阿部サダヲがとても上手い。2013年の映画「奇跡のリンゴ」から、彼の出演作はだいたい鑑賞している。普通の人からエキセントリックな役柄まで、何でもこなす。演技に独特の間があって、それがこの俳優さんの特徴のひとつになっている。加えてユニークな声の持ち主で、映画をまるごと阿部サダヲワールドにしてしまう力強さがある。
本作品では普通の人の役だが、見かけによらず頭の回転が速くて肝っ玉の据わった西木課長代理を存分に演じてみせた。個人的な問題も抱えているが、職場ではおくびにも出さない。頭のよさは支店内では知られているようで、支店長以下、西木課長代理にはそれなりに一目置いている様子が見て取れる。こういう立ち位置の役はかなりの難役だと思うが、最初からそういう人間だとばかりに自然に演じている。
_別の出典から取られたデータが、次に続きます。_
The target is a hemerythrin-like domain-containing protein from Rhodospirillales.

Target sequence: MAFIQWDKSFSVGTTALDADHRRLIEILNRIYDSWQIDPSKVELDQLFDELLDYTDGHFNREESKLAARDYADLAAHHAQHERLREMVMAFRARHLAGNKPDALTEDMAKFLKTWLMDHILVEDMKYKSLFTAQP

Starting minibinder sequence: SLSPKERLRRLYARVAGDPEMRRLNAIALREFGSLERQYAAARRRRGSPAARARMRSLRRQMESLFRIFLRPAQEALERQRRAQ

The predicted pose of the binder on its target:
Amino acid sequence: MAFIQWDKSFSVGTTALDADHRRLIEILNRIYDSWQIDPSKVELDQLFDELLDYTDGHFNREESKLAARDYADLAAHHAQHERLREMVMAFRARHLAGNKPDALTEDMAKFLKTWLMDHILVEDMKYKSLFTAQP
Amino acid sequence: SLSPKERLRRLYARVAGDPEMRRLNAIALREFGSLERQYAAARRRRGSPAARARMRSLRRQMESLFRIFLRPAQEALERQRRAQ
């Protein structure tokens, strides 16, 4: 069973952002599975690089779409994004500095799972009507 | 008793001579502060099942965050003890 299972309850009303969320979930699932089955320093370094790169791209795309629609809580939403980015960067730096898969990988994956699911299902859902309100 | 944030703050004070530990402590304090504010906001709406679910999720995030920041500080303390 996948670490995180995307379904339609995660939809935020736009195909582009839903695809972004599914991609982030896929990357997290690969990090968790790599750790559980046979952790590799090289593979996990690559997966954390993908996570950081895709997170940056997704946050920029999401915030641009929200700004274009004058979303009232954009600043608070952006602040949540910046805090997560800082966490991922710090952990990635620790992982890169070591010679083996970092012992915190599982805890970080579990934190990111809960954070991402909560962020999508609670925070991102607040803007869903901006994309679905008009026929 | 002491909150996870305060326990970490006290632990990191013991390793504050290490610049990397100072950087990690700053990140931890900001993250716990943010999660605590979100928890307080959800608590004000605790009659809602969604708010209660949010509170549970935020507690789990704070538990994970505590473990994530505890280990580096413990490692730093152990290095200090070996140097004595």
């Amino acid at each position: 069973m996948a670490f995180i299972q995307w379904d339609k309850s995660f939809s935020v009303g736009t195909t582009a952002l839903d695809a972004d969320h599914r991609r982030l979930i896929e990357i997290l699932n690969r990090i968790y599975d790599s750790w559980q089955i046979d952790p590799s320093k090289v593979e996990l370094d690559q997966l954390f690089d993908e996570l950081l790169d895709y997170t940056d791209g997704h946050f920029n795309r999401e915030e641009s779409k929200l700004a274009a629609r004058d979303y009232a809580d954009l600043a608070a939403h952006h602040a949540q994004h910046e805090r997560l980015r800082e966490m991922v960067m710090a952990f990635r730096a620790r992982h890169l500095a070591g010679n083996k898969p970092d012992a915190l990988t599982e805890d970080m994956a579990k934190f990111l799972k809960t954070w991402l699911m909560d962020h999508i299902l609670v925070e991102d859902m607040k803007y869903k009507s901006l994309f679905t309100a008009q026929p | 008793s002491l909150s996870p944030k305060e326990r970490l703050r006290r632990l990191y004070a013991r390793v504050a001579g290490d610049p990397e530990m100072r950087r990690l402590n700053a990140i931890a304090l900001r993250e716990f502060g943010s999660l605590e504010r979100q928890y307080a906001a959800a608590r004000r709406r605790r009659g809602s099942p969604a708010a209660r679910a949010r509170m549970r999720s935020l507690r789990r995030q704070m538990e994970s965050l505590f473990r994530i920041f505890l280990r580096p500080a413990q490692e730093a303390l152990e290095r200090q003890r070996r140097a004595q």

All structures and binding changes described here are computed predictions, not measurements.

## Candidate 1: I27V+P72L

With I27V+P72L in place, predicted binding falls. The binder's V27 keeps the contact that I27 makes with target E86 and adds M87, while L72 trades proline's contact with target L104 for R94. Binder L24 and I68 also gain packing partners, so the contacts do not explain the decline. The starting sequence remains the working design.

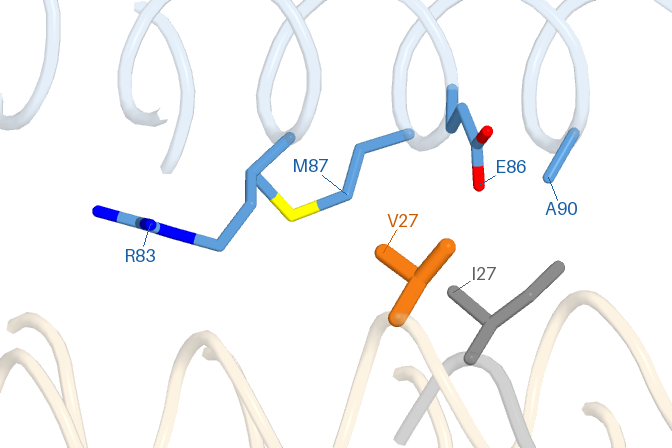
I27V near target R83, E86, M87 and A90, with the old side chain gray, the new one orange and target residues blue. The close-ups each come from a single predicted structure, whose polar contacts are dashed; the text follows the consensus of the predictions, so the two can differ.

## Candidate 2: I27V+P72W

物語は池井戸潤お得意の権力者vs下級管理職のパターンで、切れ者の西木課長代理がどんな手を打つのか、ワクワクしながら鑑賞できるところは「半沢直樹」と同じだが、ごく普通の人である西木が、ごく普通の人たちとともに分析と対処を進めていくところがいい。極限状況を日常のレベルに引き戻すのが西木のキャラクターだ。おかげで立体的でリアリティのある作品に仕上がっていると思う。面白かった。